The Swiss naturalist and father of modern zoology, Conrad Gessner, first excited a European craving for tulips when he described a plant he had seen in a Bavarian collection whose owner had been a sent a bulb by a friend living in Istanbul (then Constantinople).

Wealthy people in The Netherlands and Germany began to prize the flowers and were willing to part with extravagant sums for the finest specimens. The tulip became a hallmark of good taste and status, so much so, that the urge to possess a collection filtered down to the middle and merchant classes. By the turn of the century, anyone who was anyone had to have a private tulip collection. One trader in The Netherlands paid half his fortune for a single bulb.

What became known as Tulipomania is perhaps the most famous historical example of irrational exuberance that can overtake whole nations once they become gripped by what Charles Mackay in his book of the same name called Extraordinary Popular Delusions and the Madness of Crowds.

The mania for tulips that transformed a whole nation – one must only visit the Netherlands in the spring to encounter its lasting influence – did not last beyond a manic trading in tulip futures that collapsed in 1636.

The same fever that excited speculators in tulips has emerged time and again and we can see it again today. Recently the share price of a company rose by 66 per cent, simply because it changed its name to Rare Earth Minerals.

Rare Earth is the name for ores that are rich in certain scarce minerals such as scandium, yttrium, and the fifteen types of lanthanide. The vast majority of the world’s rare earth supply is today mined in Inner Mongolia, part of the Chinese Republic.

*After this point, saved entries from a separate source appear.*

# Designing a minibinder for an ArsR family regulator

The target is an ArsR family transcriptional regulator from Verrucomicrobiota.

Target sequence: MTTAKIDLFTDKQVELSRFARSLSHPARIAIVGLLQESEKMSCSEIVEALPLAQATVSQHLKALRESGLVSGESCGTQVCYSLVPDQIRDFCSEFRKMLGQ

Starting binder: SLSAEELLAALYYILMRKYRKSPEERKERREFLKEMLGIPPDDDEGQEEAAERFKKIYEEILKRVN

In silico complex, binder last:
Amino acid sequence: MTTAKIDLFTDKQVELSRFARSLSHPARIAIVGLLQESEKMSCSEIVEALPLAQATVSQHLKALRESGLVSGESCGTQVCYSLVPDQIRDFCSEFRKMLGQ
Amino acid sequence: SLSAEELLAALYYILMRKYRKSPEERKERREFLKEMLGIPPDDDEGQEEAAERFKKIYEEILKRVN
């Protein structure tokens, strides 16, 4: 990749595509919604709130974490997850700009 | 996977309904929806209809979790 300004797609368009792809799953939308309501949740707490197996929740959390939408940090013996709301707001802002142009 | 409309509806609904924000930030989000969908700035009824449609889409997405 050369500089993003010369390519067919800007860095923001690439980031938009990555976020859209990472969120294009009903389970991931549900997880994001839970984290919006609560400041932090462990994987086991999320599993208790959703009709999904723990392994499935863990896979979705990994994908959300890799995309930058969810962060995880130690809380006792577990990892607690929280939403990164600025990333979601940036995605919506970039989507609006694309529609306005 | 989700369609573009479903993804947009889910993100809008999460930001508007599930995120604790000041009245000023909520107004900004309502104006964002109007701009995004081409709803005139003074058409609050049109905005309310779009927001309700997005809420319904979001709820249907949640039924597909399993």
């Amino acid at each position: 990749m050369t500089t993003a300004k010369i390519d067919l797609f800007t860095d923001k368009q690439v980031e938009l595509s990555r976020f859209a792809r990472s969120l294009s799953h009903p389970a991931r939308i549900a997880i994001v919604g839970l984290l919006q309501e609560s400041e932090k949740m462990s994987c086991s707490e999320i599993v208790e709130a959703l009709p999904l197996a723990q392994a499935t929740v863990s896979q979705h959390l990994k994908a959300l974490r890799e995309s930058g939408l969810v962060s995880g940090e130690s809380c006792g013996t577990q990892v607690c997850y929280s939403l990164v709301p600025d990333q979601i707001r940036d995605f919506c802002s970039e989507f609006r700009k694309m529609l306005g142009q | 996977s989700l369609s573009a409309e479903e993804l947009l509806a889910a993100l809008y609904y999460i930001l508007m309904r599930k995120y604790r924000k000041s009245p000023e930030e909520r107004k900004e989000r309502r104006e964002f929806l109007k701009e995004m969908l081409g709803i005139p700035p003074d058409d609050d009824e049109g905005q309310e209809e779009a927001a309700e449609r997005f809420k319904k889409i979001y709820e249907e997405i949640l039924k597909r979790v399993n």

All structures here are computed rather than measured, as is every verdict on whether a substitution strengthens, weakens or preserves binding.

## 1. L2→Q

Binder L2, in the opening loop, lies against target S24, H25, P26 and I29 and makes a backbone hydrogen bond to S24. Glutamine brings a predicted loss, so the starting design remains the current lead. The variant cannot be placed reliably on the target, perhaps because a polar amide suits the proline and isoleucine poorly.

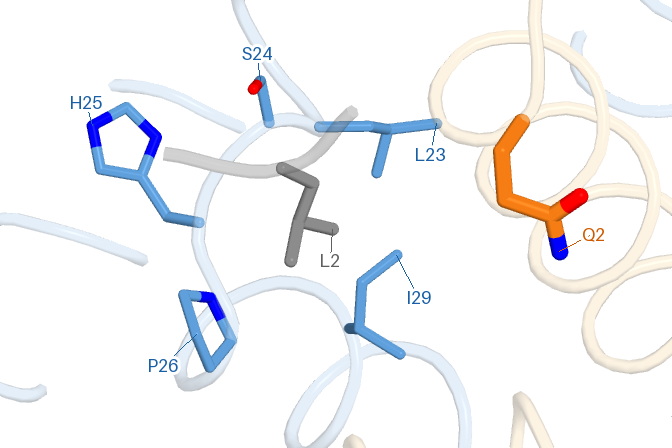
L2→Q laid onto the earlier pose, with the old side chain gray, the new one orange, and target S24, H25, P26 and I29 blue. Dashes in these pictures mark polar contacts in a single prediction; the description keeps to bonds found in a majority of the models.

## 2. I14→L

Rare Earth Minerals doesn’t have any earth – rare or otherwise; not even a plant pot of soil sufficient to nourish a tulip. According to the Daily Telegraph the company was called Zest, a loss-making music business. http://www.telegraph.co.uk/finance/markets/8232346/Rare-Earth-Minerals-333pc-rise-after-name-change-puts-Aim-under-fresh-scrutiny.html But penny stock investors seem to like the name and have been piling in to the shares.

Financial historians may recall the South Sea company formed in 1711. The company was granted a monopoly of trade with Spain’s South American colonies and subsequently assumed a large proportion of British government debt. Speculating in South Sea shares dramatically increased the company's value. Not to miss the boat, other speculative ventures began issuing shares on dubious potential.

Almost a hundred of what came to be known as bubble companies were created with all kinds of imagined ventures. Indeed one of them had not even imagined what it might do. This was the business that famously described itself as “a company for carrying out an undertaking of great advantage, but nobody to know what it is".

Nothing has changed. Just as the Dutch speculated in tulip bulbs, the Chinese have now begun speculating in French wine, driving prices of the best French wines to more than four times their normal value in 2010. http://www.chinapost.com.tw/business/asia-china/2011/01/04/286223/Chinas-nouveau.htm This year it will probably all happen again, partly because some are prepared to deliberate on whether the Chinese market for high-priced French wine is sustainable. http://economistonline.muogao.com/2010/09/french-wine-bubble-in-china.html It is not: the speculation in French wine is a classic bubble in the making.

Two years ago Berry Brothers and Rudd, the wine merchant, predicted that the quality of Chinese wine will match that of Bordeaux wines within 50 years. Make that 20 years or even less. The Chinese move fast. They will soon produce enough fine wine of their own to meet growing domestic demand

The nature of bubbles is that they are not always apparent as they expand. But some don't care whether they are apparent or not and will happily disguise a bubble for their own benefit. The keenest gamblers see bubble speculation as nothing other than a matter of timing, getting out before the pop.

Meanwhile penny stocks such as Rare Earth Minerals are enjoying bubble fever all over again. We’re forever blowing bubbles.